Der Erfolg zog die Rivalität mit dem älterern Bruder und Lehnsherren Roberts, Humfred, nach sich. Während Humfred als Anführer der apulischen Normannen sich permanent der anderen normannischen Grafen, die z. T. genauso lange vor Ort waren wie er, zu erwehren hatte, konnte der Guiskard in Kalabrien frei walten und erweiterte seine Machtssphäre in kürzester Zeit um ein Vielfaches. Das schürte den Neid. Eine Quelle berichtet, dass Humfred Robert eine kurze Zeit lang einsperren ließ. Kaum in Freiheit, eroberte Robert freilich unbekümmert weiter.

Etwa um das Jahr 1057 erschien Roberts jüngerer Bruder Roger, der spätere Roger I. in Süditalien. Trotz einiger Zerwürfnisse zwischen den beiden Brüdern sollte Roger Roberts wichtigste Stütze bei der Eroberung des Südens werden. Ohne Roger wäre wohl nie ein normannisches Südreich entstanden. Seinen Erfolgen haftete ein dauerhafteres Glück an als denen des älteren Bruders.

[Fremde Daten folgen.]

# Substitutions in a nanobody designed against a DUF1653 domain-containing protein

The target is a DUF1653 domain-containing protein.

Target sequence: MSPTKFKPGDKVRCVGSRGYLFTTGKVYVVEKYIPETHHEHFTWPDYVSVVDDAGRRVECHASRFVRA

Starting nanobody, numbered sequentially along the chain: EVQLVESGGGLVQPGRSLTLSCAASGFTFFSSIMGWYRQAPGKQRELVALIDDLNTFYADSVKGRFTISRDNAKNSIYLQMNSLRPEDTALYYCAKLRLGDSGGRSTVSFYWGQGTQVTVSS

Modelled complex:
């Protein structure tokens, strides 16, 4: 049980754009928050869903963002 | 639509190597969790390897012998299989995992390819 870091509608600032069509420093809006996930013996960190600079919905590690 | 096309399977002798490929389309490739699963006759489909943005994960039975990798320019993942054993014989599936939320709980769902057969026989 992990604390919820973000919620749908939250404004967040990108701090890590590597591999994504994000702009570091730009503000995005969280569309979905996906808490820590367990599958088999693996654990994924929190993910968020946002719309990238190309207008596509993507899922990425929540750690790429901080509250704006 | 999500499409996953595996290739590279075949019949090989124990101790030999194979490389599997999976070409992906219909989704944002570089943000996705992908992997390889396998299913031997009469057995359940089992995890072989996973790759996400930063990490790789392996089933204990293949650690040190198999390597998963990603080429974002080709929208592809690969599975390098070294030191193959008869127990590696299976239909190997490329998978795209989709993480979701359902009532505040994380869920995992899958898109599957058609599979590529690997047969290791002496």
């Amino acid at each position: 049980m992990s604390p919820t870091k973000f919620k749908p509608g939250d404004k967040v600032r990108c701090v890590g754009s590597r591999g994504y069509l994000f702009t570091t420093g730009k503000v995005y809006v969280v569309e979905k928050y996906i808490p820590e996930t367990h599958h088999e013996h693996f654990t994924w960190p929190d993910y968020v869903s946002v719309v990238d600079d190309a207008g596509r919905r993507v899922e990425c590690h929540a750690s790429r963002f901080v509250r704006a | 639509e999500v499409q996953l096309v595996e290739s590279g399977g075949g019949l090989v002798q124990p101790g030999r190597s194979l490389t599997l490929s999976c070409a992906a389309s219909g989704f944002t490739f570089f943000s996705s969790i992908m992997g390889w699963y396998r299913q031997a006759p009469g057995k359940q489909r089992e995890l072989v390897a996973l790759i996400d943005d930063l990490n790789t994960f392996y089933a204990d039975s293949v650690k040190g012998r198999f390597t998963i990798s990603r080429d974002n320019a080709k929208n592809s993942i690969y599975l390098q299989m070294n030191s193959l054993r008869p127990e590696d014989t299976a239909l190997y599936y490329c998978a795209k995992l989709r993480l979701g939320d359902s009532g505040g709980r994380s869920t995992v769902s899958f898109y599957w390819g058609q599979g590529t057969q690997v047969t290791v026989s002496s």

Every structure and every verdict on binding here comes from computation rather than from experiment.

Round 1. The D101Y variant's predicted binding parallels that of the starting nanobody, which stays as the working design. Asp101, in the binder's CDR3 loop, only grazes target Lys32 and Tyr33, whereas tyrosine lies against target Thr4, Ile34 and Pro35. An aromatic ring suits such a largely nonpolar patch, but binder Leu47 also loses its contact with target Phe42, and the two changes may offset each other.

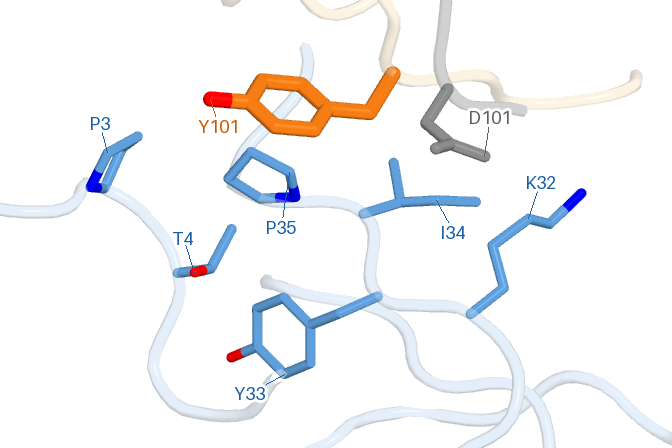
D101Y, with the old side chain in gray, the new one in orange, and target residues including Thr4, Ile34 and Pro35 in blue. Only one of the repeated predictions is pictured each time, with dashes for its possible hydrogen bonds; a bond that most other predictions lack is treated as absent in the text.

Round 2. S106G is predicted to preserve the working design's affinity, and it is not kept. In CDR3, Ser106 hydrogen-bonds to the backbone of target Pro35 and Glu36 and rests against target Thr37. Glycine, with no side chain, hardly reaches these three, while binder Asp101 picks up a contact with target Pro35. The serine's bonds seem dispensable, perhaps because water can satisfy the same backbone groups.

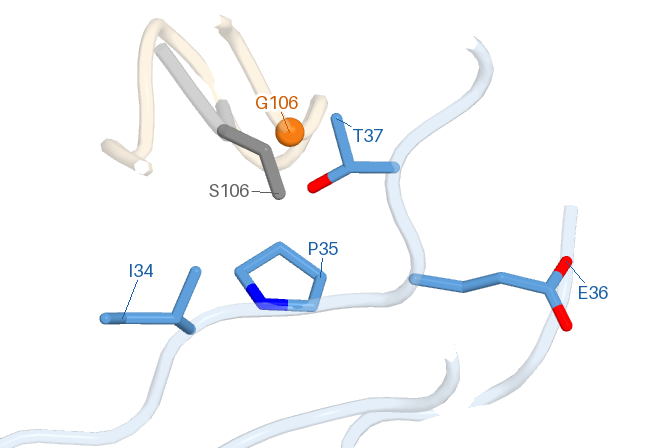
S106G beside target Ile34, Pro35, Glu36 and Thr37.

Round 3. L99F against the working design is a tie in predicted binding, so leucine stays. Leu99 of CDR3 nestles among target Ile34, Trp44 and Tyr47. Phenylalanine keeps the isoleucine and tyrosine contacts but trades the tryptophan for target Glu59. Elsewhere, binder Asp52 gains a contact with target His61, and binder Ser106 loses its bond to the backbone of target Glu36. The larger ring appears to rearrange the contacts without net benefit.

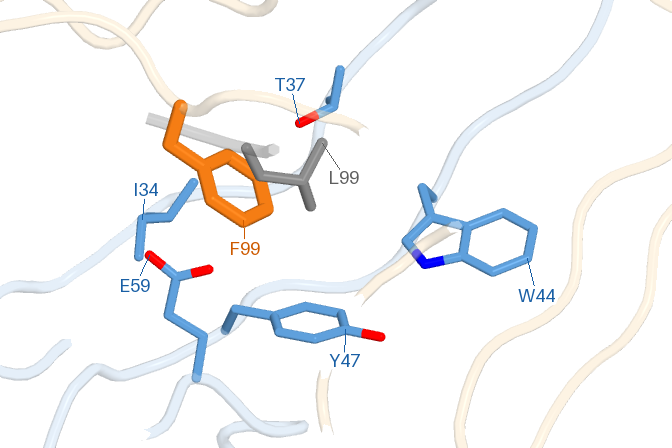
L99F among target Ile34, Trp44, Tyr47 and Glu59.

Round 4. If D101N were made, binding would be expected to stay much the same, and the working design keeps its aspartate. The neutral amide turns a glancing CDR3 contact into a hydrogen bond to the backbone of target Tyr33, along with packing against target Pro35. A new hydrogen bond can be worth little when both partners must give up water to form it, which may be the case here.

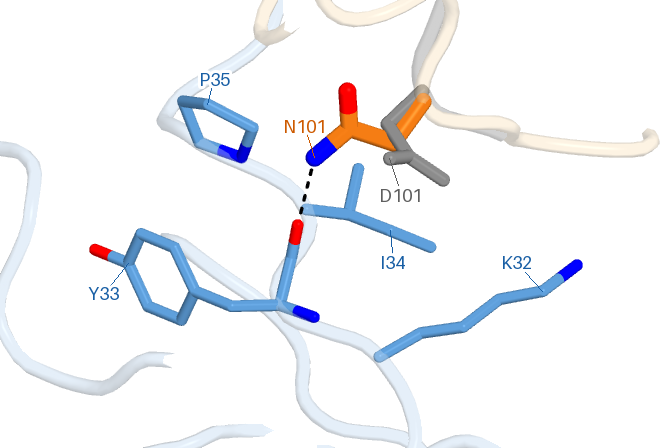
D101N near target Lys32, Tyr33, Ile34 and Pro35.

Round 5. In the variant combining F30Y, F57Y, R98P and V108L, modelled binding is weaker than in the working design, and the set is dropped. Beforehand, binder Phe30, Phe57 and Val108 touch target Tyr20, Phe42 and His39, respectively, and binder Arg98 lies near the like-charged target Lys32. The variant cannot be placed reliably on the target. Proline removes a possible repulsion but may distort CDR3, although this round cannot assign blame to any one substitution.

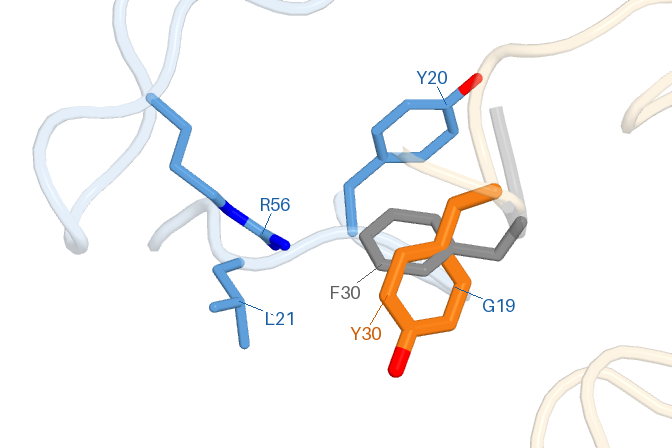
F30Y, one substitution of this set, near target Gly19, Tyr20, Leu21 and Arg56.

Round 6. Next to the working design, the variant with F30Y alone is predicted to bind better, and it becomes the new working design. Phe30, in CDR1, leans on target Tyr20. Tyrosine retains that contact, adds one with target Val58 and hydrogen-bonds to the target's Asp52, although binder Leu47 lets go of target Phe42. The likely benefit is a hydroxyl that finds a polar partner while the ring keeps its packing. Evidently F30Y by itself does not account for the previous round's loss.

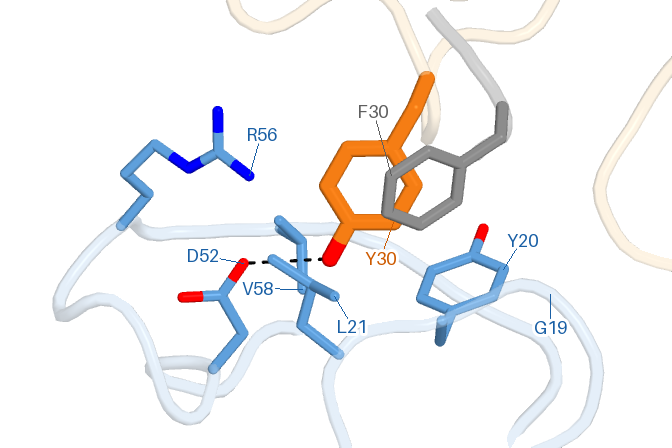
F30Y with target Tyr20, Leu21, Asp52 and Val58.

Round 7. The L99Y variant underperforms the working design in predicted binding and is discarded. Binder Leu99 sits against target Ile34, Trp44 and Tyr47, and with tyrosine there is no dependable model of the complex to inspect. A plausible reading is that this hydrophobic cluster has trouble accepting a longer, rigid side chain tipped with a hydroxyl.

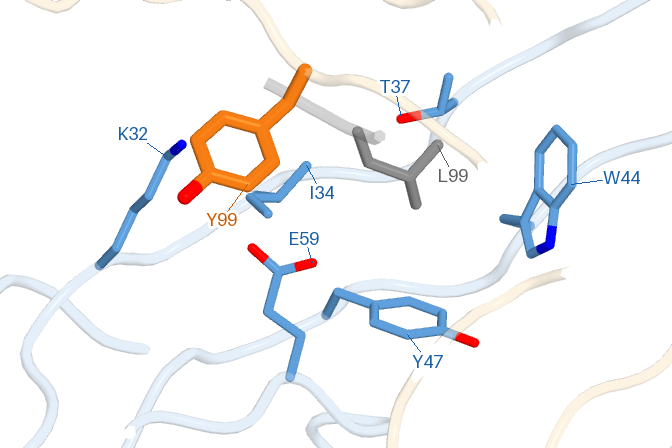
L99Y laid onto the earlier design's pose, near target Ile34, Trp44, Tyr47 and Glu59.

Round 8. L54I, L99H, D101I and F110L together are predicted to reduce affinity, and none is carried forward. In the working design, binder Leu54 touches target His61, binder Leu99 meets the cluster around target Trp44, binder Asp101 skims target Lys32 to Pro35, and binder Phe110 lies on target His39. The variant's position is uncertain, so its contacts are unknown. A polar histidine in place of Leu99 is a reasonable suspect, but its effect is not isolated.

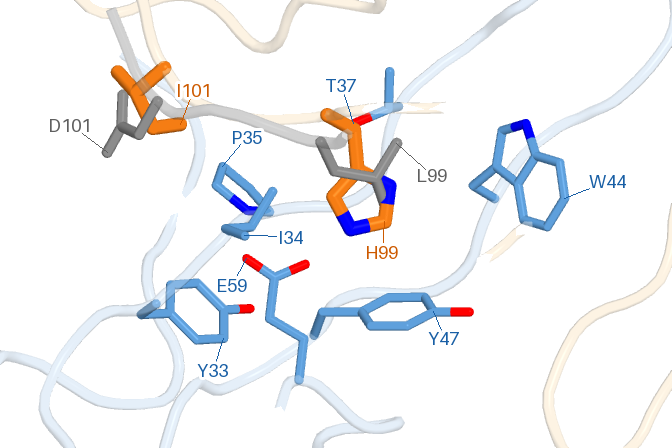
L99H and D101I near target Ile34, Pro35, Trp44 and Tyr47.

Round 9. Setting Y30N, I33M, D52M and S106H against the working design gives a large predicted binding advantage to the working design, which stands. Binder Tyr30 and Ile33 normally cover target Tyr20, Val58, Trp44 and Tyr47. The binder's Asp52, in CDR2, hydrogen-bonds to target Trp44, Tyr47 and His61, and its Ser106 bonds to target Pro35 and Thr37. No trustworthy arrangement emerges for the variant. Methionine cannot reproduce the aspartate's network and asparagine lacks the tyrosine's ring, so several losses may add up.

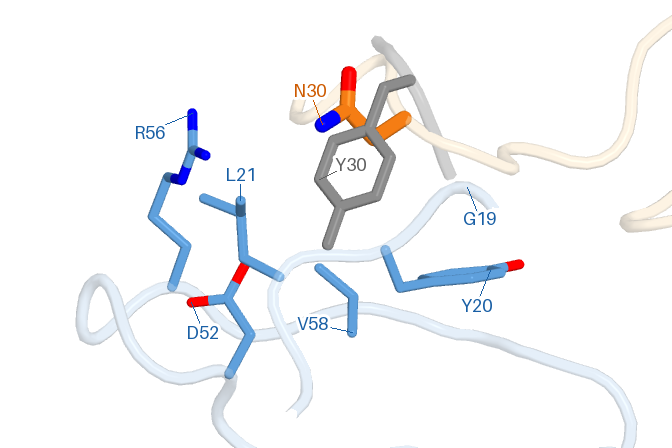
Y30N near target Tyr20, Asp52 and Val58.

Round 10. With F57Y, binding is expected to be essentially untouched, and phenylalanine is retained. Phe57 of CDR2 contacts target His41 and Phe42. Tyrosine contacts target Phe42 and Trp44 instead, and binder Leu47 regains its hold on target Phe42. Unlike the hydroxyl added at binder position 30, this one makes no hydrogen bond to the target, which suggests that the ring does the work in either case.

Ebenfalls im Jahr 1057 starb Graf Humfred. Zwar hinterließ er in Abälard einen möglichen, wenngleich noch unmündigen Nachfolger, doch konnte er nicht umhin, den ungleich mächtigeren Guiskard zu seinem Nachfolger zu bestimmen. Robert war schon zu diesem Zeitpunkt der einzige Anführer, der das Zeug hatte, die normannischen Sache gegen äußere und innere Widersacher voranzutreiben. Offenbar war die Dynastie der Hauteville mittlerweile so etabliert, dass keiner der normannischen Grafen seinem Herrschaftsanspruch widersprach.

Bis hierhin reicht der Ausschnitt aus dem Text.